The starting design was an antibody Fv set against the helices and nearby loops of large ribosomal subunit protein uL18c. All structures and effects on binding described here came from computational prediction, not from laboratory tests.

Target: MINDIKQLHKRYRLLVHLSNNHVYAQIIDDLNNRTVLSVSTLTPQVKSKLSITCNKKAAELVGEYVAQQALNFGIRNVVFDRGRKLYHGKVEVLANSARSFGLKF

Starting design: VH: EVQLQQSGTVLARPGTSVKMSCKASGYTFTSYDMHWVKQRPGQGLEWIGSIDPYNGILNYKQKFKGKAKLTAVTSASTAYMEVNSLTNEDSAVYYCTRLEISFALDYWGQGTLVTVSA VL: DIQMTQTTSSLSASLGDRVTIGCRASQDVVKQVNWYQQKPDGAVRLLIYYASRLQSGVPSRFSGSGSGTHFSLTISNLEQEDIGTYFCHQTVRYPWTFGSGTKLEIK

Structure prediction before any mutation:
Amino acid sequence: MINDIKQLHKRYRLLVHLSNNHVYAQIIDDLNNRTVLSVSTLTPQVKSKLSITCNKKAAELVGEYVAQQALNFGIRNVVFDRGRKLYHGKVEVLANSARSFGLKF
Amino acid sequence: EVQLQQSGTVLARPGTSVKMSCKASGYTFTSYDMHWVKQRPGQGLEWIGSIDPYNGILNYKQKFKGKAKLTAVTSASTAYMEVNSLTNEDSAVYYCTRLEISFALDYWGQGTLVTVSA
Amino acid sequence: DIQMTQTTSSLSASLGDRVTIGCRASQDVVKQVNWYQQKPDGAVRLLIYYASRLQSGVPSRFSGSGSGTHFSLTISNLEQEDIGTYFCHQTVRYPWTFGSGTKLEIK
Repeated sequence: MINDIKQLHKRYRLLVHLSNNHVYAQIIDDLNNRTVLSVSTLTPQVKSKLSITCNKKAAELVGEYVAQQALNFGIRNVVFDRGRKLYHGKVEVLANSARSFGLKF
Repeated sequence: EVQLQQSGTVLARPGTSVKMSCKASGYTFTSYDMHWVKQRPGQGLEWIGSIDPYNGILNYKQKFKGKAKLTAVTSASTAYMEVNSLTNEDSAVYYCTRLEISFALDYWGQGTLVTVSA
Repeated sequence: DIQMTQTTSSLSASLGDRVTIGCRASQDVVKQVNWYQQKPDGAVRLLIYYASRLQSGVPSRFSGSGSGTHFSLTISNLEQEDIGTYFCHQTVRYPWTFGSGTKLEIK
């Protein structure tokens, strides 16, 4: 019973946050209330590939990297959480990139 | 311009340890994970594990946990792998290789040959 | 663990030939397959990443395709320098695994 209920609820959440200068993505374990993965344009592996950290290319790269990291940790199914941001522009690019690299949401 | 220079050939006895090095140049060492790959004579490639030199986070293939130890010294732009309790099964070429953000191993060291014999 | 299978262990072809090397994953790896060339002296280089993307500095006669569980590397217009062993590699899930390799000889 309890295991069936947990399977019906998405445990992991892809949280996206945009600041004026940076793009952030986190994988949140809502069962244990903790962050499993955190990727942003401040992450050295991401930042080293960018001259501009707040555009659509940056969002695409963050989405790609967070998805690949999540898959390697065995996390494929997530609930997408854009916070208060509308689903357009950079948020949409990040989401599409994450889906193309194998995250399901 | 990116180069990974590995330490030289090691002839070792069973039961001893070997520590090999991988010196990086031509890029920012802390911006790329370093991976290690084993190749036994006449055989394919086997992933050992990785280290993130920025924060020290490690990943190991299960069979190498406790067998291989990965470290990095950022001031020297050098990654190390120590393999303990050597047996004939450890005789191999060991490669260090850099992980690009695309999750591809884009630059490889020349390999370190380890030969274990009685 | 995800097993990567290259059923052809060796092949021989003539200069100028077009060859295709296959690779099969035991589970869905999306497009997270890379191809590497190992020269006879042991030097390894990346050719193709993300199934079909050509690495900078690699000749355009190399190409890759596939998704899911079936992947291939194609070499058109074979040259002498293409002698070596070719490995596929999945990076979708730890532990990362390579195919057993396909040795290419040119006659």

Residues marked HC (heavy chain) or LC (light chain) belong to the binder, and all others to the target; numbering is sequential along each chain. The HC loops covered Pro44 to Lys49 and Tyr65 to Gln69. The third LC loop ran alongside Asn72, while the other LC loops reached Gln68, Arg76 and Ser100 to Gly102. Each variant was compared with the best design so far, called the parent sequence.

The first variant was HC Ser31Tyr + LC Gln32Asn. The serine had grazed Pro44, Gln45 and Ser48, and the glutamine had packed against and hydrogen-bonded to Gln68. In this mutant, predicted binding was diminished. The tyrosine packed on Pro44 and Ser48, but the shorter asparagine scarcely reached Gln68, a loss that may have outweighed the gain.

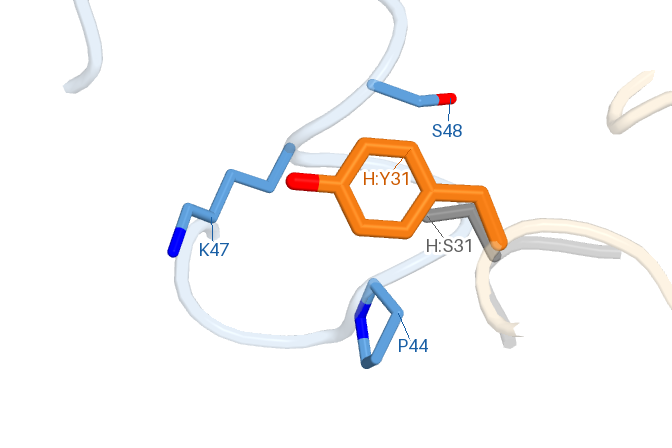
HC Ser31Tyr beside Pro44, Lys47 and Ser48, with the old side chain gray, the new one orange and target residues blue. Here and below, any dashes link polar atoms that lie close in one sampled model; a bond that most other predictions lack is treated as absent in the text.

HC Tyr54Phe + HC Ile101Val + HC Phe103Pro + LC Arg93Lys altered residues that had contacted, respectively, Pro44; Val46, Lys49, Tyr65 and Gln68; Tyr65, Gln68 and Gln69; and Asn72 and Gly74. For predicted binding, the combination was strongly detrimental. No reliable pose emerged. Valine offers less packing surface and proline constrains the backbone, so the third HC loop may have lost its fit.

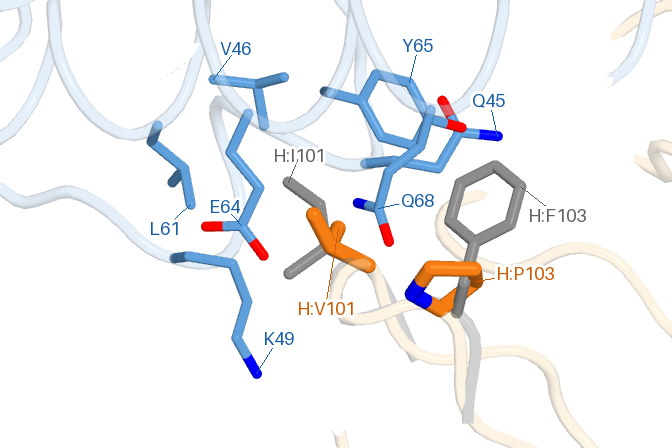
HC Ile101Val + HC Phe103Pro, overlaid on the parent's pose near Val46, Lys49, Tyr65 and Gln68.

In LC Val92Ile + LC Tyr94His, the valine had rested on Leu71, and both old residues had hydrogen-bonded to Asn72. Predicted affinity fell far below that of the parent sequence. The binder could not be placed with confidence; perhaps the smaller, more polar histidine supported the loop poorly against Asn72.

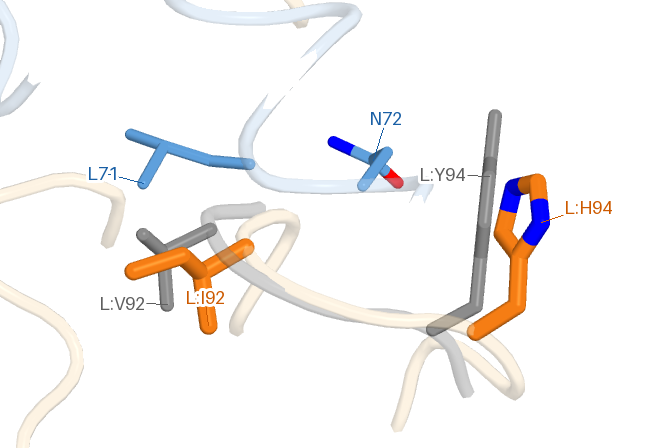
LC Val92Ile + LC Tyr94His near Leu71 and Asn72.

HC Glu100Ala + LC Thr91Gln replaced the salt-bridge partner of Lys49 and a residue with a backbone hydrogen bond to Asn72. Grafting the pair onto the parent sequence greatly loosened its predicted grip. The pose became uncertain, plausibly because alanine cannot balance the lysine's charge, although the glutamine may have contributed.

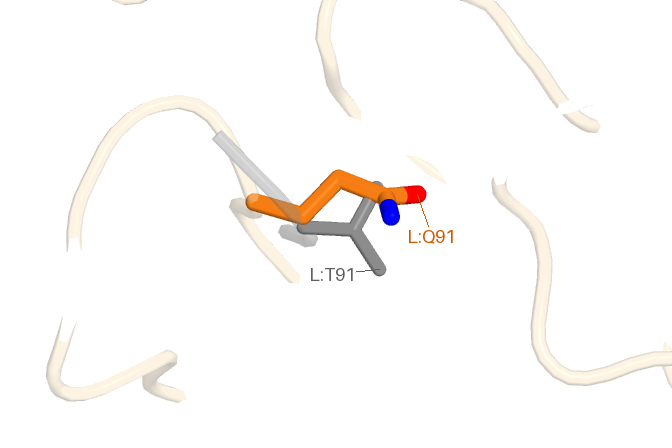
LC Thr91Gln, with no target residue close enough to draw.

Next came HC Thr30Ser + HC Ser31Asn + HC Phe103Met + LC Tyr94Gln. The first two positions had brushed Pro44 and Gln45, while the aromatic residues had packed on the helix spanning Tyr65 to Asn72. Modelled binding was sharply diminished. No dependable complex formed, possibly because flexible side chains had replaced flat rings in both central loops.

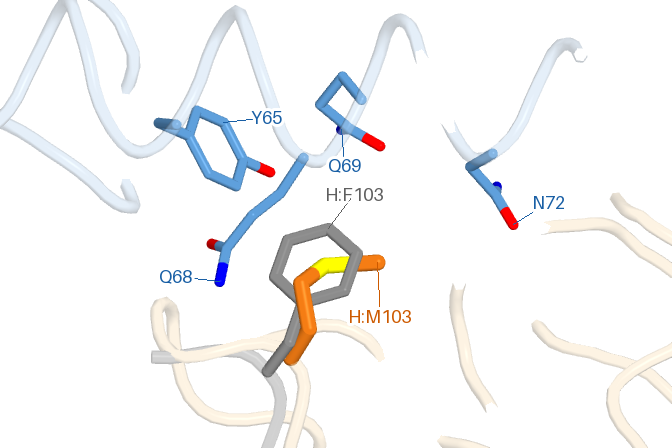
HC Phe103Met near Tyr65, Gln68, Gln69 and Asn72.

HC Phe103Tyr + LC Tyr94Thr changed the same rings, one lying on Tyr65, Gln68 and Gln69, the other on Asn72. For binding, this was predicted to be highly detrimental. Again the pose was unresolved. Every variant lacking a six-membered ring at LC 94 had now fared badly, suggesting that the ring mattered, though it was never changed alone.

☆ ☆ ☆

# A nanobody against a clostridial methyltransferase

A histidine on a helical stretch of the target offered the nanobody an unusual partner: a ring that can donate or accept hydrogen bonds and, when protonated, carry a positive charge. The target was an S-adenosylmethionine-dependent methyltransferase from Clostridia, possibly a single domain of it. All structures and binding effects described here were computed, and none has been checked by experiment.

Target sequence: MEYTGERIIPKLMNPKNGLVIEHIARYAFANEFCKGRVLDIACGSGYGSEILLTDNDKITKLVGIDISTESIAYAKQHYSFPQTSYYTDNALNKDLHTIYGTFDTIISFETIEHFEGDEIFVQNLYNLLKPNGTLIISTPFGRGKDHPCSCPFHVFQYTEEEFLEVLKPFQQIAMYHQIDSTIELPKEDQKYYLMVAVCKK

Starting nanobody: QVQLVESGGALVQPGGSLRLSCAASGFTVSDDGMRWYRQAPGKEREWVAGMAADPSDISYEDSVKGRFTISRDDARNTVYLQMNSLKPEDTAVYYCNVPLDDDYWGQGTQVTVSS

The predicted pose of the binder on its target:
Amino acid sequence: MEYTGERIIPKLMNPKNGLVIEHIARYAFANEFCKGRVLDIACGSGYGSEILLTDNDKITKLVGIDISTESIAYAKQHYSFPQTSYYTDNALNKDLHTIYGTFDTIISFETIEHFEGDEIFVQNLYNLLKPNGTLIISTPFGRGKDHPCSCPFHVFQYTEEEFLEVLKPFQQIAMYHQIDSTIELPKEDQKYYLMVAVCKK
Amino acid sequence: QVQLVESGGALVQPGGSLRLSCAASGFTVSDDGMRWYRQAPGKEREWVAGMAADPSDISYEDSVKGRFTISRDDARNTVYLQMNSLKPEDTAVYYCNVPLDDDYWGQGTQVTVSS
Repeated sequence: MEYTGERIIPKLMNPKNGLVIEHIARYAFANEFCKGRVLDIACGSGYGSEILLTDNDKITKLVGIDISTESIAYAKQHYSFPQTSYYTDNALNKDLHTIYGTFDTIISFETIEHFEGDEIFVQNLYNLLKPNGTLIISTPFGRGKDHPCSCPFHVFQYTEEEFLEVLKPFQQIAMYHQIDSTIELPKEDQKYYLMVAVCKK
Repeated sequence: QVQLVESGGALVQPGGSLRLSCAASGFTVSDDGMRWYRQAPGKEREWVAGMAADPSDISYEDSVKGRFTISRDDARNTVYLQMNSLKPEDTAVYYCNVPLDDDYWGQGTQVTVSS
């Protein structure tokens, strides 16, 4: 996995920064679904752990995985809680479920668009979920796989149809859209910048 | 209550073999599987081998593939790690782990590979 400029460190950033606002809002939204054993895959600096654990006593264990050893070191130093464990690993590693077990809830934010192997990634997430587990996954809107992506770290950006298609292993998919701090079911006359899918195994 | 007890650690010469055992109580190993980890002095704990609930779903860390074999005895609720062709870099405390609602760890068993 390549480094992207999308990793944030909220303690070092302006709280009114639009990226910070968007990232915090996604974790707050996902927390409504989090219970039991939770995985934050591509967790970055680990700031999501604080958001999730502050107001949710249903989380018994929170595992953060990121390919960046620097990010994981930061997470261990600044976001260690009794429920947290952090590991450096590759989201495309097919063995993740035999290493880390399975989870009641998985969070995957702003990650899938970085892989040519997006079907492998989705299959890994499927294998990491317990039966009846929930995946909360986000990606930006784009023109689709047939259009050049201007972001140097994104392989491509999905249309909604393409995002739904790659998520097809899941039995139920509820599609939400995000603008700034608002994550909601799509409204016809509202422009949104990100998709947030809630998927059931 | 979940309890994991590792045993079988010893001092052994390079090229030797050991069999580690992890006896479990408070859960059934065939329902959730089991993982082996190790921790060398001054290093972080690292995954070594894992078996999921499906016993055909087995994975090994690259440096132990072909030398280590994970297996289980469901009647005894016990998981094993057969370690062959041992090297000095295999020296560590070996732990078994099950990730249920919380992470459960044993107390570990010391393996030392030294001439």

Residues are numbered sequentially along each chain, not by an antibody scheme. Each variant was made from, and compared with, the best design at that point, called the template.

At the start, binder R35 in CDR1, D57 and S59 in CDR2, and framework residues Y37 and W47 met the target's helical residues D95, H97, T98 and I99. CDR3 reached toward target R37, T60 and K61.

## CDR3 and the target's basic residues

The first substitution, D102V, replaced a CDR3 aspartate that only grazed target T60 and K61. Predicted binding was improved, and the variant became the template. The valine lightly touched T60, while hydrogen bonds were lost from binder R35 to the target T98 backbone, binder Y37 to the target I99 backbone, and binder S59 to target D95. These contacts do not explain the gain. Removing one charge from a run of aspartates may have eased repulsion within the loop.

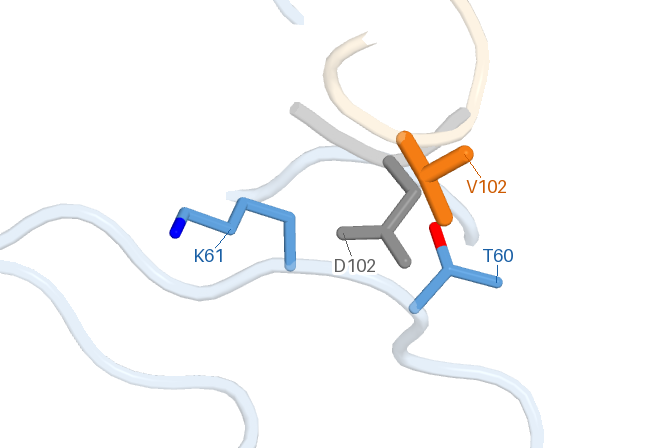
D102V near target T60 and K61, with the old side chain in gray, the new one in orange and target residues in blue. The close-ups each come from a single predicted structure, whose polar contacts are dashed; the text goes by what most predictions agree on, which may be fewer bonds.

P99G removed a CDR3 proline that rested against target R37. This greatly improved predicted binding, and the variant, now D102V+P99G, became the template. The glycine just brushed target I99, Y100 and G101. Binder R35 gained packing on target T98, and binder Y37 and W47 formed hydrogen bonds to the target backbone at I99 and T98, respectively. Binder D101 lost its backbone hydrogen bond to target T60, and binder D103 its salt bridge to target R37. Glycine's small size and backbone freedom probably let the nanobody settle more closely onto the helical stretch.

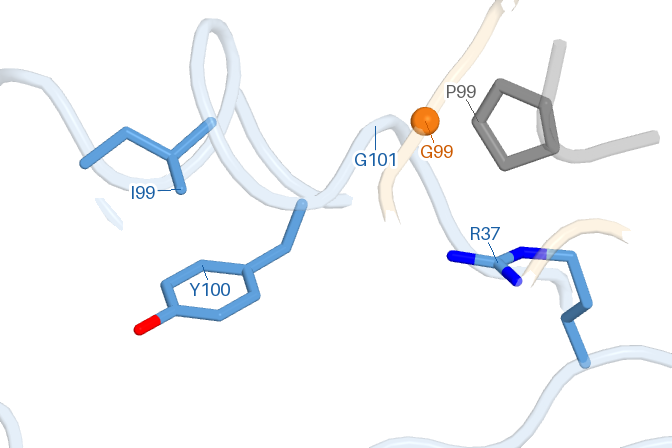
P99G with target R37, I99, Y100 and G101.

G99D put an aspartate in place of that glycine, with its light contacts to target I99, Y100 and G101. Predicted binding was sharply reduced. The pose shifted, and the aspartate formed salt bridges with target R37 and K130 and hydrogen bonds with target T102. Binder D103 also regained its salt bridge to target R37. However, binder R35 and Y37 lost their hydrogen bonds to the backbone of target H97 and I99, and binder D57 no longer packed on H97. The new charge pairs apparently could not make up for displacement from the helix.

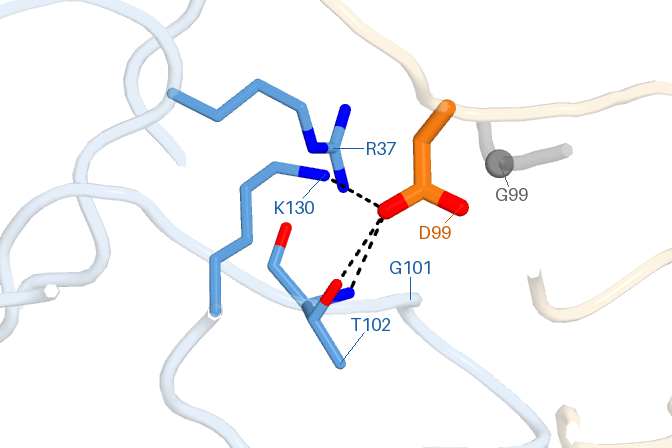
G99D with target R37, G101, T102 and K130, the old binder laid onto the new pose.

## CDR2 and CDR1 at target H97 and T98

☆ ☆ ☆

● **EXERCISE INSTRUCTIONS**
Go through the records above, find each line with the string "glutamine", and copy it.

● **OUTPUT OF THE EXERCISE**
The first variant was HC Ser31Tyr + LC Gln32Asn. The serine had grazed Pro44, Gln45 and Ser48, and the glutamine had packed against and hydrogen-bonded to Gln68. In this mutant, predicted binding was diminished. The tyrosine packed on Pro44 and Ser48, but the shorter asparagine scarcely reached Gln68, a loss that may have outweighed the gain.
HC Glu100Ala + LC Thr91Gln replaced the salt-bridge partner of Lys49 and a residue with a backbone hydrogen bond to Asn72. Grafting the pair onto the parent sequence greatly loosened its predicted grip. The pose became uncertain, plausibly because alanine cannot balance the lysine's charge, although the glutamine may have contributed.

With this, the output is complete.